Sam McCall, co-founder of SeaTox Research Inc., said rising insurance rates on his biotechnology equipment are making it difficult to stay in coastal North Carolina.
After he and his wife’s Wilmington-based biotech company turned 10 last year, McCall said the biggest cost that concerns him is insurance. And rates keep increasing.
Earlier this month, the N.C. Rate Bureau requested the state raise homeowners insurance rates by about 99% in the coastal area. While property owners and local officials in recent weeks have voiced opposition to the homeowners rate hike, the cost of insurance for business owners is another major concern.
McCall said he has over $1 million worth of equipment in his lab.
“So those barriers of maintenance of your company just keep going up every year,” he said. “It just becomes harder and harder to maintain those abilities to do business.”

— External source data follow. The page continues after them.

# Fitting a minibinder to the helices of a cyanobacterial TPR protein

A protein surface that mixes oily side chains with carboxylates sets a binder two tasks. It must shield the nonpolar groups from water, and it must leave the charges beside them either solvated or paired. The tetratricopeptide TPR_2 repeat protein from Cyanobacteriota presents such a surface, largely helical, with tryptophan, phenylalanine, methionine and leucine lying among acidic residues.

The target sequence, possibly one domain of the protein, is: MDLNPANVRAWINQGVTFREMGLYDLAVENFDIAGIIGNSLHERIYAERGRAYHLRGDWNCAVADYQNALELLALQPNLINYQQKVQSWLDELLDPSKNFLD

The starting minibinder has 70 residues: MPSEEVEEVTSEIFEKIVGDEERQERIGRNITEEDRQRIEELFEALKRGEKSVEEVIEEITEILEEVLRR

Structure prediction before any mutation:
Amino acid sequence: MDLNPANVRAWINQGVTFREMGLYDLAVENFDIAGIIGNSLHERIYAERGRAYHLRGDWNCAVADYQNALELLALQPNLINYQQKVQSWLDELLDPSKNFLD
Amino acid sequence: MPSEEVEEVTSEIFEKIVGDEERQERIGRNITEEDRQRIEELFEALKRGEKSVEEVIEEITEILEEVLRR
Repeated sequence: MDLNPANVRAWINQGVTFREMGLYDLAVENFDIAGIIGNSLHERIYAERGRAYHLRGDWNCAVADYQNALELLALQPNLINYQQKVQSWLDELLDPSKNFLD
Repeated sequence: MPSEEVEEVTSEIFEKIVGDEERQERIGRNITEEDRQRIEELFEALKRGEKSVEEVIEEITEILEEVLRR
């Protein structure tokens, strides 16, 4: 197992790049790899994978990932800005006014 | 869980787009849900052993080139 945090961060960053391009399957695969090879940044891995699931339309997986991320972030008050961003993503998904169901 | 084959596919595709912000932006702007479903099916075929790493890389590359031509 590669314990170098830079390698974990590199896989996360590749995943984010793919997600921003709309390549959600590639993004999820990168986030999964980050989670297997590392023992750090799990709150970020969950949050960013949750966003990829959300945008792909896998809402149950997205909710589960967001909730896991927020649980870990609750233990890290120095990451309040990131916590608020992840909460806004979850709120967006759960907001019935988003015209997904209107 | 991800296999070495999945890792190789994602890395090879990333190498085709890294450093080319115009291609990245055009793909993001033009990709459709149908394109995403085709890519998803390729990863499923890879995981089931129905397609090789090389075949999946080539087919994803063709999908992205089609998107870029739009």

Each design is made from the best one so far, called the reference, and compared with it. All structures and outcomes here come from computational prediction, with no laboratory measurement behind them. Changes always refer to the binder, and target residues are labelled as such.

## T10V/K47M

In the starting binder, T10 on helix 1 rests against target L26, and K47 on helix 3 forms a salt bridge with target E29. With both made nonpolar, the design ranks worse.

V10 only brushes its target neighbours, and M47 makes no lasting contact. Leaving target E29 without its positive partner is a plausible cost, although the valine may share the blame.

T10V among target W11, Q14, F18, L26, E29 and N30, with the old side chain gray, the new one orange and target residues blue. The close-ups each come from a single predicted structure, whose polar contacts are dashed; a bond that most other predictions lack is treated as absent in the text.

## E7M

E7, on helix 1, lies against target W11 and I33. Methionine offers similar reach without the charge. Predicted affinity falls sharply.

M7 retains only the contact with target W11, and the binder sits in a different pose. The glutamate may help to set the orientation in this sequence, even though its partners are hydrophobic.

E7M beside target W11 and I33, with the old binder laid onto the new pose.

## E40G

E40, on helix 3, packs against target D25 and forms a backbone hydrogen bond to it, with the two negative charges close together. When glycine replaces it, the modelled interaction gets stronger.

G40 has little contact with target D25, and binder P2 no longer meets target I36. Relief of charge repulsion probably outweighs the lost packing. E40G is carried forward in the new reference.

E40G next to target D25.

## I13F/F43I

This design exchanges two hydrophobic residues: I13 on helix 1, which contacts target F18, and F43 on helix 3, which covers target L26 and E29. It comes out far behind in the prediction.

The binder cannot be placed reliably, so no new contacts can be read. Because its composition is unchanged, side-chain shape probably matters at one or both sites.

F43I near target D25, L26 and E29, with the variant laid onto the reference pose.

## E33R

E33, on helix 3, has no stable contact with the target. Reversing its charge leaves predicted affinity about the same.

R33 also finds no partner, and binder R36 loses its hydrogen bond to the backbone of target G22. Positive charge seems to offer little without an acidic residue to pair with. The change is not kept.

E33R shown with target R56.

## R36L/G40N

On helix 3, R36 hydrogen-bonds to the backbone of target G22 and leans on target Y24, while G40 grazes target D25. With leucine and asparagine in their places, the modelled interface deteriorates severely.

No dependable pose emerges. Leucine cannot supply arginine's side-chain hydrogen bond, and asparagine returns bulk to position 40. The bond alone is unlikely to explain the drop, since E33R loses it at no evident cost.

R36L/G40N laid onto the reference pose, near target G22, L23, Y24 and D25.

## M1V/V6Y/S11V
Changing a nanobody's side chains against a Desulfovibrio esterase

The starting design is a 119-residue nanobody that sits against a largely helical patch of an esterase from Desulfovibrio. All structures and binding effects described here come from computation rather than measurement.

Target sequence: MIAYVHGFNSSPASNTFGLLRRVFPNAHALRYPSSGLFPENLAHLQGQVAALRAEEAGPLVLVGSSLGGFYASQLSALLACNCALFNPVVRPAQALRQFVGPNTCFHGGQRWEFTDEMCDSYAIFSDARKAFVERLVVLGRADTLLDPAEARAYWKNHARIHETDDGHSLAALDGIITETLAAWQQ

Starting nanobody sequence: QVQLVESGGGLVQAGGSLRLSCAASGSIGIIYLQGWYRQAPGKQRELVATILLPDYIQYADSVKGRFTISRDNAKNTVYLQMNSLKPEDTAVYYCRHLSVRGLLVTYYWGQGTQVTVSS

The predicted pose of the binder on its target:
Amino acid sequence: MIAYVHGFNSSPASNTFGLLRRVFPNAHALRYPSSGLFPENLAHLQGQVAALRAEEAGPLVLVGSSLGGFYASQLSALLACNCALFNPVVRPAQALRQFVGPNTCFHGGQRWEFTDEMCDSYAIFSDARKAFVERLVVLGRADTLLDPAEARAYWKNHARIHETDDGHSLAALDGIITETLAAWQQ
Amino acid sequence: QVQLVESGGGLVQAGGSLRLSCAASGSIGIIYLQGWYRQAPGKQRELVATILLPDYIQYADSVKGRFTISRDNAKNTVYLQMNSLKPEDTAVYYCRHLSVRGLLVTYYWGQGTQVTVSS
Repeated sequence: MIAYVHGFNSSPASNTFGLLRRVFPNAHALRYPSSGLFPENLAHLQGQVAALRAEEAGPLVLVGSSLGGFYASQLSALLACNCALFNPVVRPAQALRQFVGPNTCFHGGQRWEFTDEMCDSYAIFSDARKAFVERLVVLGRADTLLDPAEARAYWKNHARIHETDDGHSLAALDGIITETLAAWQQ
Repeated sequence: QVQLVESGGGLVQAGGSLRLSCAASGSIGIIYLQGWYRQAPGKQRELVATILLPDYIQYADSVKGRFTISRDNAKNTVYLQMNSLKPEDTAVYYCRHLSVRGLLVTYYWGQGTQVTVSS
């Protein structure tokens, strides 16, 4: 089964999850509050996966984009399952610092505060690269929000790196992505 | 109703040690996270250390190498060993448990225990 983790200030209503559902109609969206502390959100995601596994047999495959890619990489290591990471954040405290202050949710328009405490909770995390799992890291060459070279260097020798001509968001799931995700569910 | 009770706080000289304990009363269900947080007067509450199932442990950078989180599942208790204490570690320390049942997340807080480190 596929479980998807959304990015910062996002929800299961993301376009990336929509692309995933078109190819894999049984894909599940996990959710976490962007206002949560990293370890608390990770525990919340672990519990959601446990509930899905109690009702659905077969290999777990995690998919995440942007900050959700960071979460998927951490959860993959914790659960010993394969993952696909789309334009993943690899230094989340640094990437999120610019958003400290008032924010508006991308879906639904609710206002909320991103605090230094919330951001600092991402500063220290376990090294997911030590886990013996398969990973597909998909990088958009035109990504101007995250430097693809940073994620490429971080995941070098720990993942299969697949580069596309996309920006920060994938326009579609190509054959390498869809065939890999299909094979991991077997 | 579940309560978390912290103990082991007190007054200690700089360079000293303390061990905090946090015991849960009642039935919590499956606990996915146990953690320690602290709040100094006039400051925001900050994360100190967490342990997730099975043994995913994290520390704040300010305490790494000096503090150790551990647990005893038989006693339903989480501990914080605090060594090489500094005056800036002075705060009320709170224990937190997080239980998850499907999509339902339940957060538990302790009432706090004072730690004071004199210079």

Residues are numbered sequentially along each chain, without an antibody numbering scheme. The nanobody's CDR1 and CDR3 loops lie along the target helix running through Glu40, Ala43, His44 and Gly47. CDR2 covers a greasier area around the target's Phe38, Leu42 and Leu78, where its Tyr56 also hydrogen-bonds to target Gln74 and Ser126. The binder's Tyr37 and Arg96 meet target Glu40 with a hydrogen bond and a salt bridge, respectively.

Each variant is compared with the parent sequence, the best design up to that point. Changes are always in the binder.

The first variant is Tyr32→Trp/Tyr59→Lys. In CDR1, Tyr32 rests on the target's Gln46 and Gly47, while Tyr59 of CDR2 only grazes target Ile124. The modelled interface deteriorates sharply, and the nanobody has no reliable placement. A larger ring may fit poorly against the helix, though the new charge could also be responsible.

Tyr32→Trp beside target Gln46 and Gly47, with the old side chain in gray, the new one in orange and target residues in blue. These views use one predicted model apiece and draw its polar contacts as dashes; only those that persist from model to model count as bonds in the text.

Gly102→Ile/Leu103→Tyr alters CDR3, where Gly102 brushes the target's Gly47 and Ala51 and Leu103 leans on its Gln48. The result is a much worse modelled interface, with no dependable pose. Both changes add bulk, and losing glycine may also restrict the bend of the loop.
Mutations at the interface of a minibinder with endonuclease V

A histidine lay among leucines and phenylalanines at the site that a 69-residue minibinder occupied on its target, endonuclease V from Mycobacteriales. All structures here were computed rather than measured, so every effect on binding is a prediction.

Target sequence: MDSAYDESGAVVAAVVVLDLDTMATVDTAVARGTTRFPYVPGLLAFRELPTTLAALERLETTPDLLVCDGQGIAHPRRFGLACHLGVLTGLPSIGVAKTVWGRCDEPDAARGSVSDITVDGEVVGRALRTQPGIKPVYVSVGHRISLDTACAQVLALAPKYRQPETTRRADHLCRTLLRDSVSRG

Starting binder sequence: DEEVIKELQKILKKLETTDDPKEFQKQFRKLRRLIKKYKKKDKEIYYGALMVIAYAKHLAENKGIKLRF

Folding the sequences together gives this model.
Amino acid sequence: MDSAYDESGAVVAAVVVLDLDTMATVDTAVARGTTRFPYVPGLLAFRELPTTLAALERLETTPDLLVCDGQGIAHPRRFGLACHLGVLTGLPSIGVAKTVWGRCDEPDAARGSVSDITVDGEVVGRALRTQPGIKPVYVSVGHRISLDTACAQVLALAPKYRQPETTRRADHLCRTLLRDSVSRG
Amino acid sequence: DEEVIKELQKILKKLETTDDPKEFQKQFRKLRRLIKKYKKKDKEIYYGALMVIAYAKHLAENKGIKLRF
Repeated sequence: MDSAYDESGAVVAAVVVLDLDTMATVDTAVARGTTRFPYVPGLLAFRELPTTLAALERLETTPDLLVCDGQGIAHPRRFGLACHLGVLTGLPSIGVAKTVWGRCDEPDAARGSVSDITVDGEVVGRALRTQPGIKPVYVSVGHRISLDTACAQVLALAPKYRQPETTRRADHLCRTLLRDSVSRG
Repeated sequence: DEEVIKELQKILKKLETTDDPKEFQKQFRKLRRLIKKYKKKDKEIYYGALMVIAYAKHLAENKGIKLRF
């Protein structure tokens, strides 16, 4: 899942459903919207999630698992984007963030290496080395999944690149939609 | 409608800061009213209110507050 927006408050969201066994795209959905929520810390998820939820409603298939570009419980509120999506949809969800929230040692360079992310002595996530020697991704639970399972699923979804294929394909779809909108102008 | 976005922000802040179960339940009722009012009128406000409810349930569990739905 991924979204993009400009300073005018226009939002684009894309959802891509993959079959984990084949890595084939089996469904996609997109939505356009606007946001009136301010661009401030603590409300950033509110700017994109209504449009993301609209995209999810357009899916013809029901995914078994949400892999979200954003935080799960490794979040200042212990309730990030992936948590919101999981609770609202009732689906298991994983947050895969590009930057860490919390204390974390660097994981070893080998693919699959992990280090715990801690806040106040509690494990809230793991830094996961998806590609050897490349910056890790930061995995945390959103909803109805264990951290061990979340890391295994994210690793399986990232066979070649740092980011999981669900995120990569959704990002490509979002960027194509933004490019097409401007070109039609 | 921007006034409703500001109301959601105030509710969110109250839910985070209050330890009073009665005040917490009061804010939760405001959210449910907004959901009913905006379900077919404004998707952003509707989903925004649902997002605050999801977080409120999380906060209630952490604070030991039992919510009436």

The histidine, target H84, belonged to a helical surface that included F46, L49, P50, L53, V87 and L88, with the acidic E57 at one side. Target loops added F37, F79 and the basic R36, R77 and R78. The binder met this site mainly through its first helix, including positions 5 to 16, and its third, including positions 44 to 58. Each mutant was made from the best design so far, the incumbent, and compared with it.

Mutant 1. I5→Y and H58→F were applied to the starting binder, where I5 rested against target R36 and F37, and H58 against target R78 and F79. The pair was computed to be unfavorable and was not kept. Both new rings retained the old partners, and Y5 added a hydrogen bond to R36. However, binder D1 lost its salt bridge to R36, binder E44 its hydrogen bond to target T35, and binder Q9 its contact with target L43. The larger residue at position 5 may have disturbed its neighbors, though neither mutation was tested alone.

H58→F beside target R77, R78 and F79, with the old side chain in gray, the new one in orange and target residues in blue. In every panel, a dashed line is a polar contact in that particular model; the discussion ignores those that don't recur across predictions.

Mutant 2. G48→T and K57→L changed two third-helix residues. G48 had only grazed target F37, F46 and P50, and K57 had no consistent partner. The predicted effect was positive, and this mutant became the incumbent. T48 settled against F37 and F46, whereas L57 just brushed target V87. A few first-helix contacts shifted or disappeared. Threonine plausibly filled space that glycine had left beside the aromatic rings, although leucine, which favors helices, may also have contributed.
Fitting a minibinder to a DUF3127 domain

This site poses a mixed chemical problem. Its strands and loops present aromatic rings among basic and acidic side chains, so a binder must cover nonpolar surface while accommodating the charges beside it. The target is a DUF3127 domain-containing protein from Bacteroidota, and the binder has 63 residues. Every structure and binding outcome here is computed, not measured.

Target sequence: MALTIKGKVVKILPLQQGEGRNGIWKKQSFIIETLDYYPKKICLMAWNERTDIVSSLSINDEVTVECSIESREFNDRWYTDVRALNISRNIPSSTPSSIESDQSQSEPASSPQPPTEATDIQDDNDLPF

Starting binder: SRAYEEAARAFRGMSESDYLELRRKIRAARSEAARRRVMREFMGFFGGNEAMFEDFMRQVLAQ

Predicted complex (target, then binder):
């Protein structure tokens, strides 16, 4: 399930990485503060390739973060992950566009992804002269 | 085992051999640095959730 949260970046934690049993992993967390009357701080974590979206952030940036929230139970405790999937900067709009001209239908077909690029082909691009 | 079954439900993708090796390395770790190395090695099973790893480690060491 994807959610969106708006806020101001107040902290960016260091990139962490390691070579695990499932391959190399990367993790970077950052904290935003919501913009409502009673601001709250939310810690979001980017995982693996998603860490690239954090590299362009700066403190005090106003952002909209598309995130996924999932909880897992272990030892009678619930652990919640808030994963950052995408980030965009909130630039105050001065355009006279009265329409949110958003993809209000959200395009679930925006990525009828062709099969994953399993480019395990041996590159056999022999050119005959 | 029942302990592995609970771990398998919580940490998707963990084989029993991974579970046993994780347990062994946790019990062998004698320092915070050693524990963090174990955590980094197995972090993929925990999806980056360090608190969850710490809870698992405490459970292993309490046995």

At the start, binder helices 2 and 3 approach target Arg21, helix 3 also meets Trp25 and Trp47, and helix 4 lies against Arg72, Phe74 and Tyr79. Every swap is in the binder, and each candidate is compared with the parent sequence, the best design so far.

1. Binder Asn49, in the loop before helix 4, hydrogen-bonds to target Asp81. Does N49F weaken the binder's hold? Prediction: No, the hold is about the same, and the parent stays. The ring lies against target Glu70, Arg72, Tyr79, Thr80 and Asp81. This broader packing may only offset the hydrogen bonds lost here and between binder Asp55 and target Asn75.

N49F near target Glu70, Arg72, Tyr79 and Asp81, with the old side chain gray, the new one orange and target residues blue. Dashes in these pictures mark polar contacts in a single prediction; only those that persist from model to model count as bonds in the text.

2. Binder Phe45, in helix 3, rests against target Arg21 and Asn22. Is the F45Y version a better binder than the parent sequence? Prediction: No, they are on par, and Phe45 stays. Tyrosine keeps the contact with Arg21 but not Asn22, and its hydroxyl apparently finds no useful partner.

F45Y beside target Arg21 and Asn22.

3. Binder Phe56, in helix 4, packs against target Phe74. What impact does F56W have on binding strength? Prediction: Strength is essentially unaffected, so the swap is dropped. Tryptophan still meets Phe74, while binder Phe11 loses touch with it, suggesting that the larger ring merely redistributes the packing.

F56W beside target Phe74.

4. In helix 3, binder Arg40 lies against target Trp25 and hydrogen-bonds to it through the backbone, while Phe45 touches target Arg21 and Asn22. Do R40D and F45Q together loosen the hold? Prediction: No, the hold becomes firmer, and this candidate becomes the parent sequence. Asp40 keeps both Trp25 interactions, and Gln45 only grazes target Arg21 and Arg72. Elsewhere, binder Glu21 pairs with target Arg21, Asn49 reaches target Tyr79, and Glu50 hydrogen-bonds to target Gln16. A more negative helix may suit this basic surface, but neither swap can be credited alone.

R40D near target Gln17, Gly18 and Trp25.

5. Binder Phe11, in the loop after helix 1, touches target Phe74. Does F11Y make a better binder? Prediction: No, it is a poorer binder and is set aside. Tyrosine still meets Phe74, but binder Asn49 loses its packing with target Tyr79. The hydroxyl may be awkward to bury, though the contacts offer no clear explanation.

In general, insurance rates on commercial property could go up 50% across the country, according to Randy Reeves, senior account executive on commercial lines at Wells Insurance.
These hikes are partly a result of weather events, such as hurricanes, that have caused more than $1 billion in damages in the past five years, he said. In North Carolina, there have been 36 of these climate events over that period, according to the National Centers for Environmental Information.
For a biotech business, the contents of the office, cleanroom equipment and other highly technical tools can triple the property exposure on property insurance, making it more difficult to get insured. Rates have also increased by double digits every year for the past three years, Reeves said.
“It's a cumulative effect that's crushing [business owners],” Reeves said.
McCall said he's also coping with the rising costs of running a biotech company without the support he once had. He wants an industry peer to help him mitigate the struggles of operating a biotech company in a natural disaster-prone area. But mentorship is hard to come by once the company outgrows the initial startup phase, he said.
“We've worked so hard as a community to try and increase the number of companies that are built,” McCall said. “The problem comes in that once you get an established company, there's really not a whole lot of growth potential.”
McCall has an admittedly small lab, he said. Companies with larger labs would most likely have higher insurance payments, but those companies would also have more resources to mitigate those payments.
Alcami, a contract pharmaceutical manufacturing and development company with offices in Wilmington, has thousands of square feet of lab space across the state.
Ken Morgan, Alcami’s chief financial officer, said insurance rates are not a big concern for the company. He has seen Alcami’s clients be affected by interest rates, determining how much they will spend on Alcami’s services.
Alcami covers all its equipment with insurance, especially because the company operates in a hurricane zone, Morgan said. The insurance cost can be expensive, but the cost gets folded into the company’s overall portfolio. He said rates have increased due to major storms, he said.